可见,在句式的选择(或曰“适用”)上经营努力,确实是修辞的一个重要方面,其意义是不容小觑的。
说是如此,那么写又如何呢?下面我们来看一个书面表达的例子:
清朝初年的文字之狱,到清朝末年才被从新提起。最起劲的是“南社”里的几个人,为被害者辑印遗集;还有些留学生,也争从日本搬回文证来。待到孟森的《心史丛刊》出,我们这才明白了较详细的状况,大家向来的意见,总以为文字之祸,是起于笑骂了清朝。然而,其实是不尽然的。
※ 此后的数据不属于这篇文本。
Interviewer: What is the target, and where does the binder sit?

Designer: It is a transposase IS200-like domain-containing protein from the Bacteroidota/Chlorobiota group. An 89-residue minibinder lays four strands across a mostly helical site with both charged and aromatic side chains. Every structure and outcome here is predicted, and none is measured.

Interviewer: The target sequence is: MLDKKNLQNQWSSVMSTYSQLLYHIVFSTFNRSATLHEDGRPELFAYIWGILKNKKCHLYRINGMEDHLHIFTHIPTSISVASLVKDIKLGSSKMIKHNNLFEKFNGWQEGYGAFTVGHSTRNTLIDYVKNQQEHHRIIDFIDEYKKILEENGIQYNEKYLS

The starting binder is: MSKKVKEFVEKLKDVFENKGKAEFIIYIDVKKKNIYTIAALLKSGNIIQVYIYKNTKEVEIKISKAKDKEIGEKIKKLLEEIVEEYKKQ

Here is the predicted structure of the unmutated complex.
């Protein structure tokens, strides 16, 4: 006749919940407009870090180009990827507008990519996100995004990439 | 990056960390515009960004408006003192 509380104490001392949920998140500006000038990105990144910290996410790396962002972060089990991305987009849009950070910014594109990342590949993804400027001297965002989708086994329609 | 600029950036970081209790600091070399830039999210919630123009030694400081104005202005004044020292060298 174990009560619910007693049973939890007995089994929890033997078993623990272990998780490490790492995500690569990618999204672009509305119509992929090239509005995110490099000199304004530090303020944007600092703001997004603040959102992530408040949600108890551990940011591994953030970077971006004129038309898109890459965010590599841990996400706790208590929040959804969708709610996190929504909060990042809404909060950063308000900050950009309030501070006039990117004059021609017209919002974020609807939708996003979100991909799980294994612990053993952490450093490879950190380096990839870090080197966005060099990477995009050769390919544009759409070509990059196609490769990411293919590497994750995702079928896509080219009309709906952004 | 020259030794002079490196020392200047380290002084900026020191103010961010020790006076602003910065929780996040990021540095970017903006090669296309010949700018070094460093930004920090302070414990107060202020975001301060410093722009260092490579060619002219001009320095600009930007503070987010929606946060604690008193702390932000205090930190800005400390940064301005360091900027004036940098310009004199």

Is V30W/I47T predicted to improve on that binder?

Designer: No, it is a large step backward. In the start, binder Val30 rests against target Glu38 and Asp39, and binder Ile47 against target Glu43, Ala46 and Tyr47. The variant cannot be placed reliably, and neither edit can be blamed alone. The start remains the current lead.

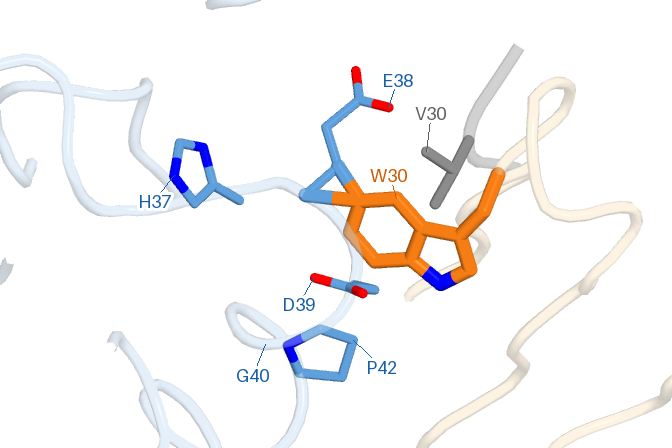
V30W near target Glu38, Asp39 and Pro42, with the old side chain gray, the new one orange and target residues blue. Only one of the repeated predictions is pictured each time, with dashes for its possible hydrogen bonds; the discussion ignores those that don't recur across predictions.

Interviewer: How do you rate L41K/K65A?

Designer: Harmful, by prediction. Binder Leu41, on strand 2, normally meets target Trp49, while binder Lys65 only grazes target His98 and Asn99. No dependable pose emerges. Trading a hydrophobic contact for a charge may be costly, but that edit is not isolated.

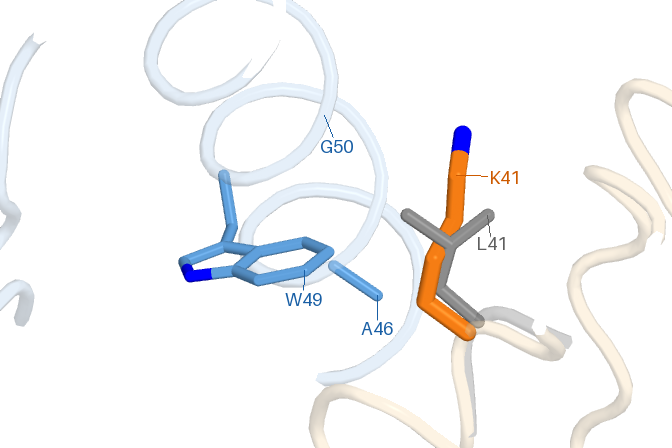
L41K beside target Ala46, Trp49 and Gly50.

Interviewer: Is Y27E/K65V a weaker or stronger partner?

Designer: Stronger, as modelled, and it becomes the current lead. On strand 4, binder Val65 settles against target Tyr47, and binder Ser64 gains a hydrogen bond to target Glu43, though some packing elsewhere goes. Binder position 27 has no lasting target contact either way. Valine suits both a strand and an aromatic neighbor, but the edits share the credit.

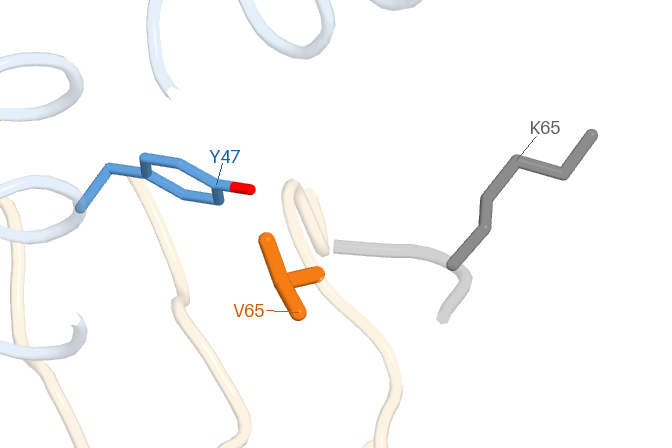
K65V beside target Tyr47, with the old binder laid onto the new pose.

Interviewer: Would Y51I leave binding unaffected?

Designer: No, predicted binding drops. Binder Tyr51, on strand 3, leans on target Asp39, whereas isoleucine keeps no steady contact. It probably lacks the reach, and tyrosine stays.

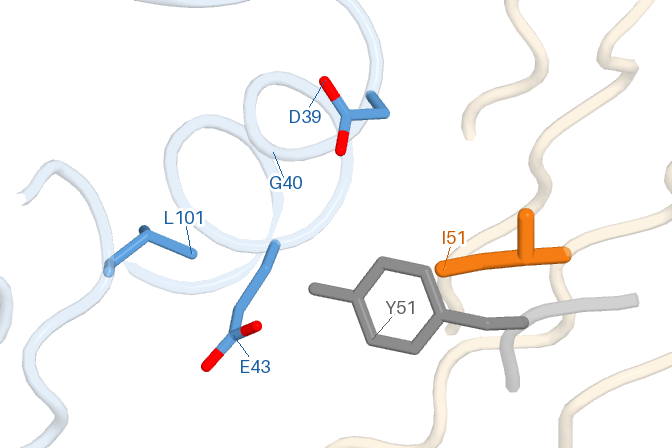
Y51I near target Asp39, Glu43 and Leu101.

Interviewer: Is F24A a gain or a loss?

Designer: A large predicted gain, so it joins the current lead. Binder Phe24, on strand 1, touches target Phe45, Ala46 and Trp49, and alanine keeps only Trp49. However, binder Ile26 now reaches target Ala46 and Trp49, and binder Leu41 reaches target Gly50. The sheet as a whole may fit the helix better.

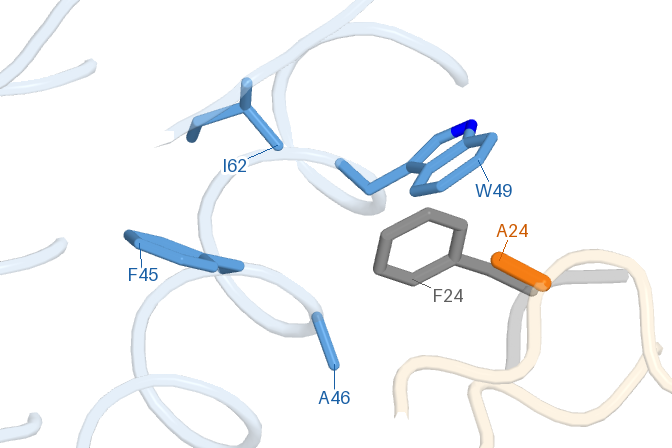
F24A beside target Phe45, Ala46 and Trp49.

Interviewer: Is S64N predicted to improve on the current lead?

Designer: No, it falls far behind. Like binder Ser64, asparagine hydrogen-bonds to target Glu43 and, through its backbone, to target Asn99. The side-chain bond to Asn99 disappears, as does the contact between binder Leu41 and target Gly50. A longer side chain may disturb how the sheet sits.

这一两年来,故宫博物院的故事似乎不大能够令人敬服,但它却印给了我们一种好书,曰《清代文字狱档》,去年已经出到八辑。其中的案件,真是五花八门,而最有趣的,则莫如乾隆四十八年二月“冯起炎注解易诗二经欲行投呈案”。(鲁迅《隔膜》
)
上引鲁迅的两段文字,前一段末尾一句与后一段开头一句,作者都选择运用了否定句式来表达。这不是信笔而至,而是别有深意的修辞行为,是作者在句式选择上的一种经营努力。关于这一点,只要我们对上文语境略作分析,并将否定句改为肯定句进行效果比较,就能看得非常清楚。文章的前一段是说以前学术界普遍认为“清代的文字狱是起于笑骂了清朝”的观点是错误的。但是作者在这段的末一句作结论时,没有选用肯定句,说“其实是错误的”,而是用了一个否定句,“其实是不尽然的”(“是”是副词,“的”是语气词,二者配合,起强调作用。全句是否定句)。两相比较,很明显,用否定句比用肯定句效果好。因为学术问题很复杂,任何人没有十分的把握、没有掌握充足的材料是不可轻易地下决断的结论的。所以,对于文中提到的清代文字狱的起因,用肯定句表达“其实是错误的”,就显得语气过重,口气生硬了点,不易为接受者接受。而采用否定句“其实是不尽然的”来表达,就显得语气轻,口气缓,表达上显得婉转,因而也就易于为人所接受。
文章第二段开头的第一句,“这一两年来,故宫博物院的故事似乎不大能够令人敬服”,跟上一段的末尾一句一样,也是运用了否定句式来表达的。这一句话是指 1932年至 1933年间故宫博物院文物被盗卖一事。这件事应该说是非常严重的事态,完全可以用肯定句这样措辞:“这一两年来,故宫博物院的故事很令人气愤(或很难令人敬服)。”但是,如果选择了这样一个肯定的措辞,那么第二句“但它却印给了我们一种好书”就显得突兀,文势上转得过于生硬。而选用了上引的否定句表达,就显得语气较轻,口气较缓,措辞婉转,第二句的转接就显得自然。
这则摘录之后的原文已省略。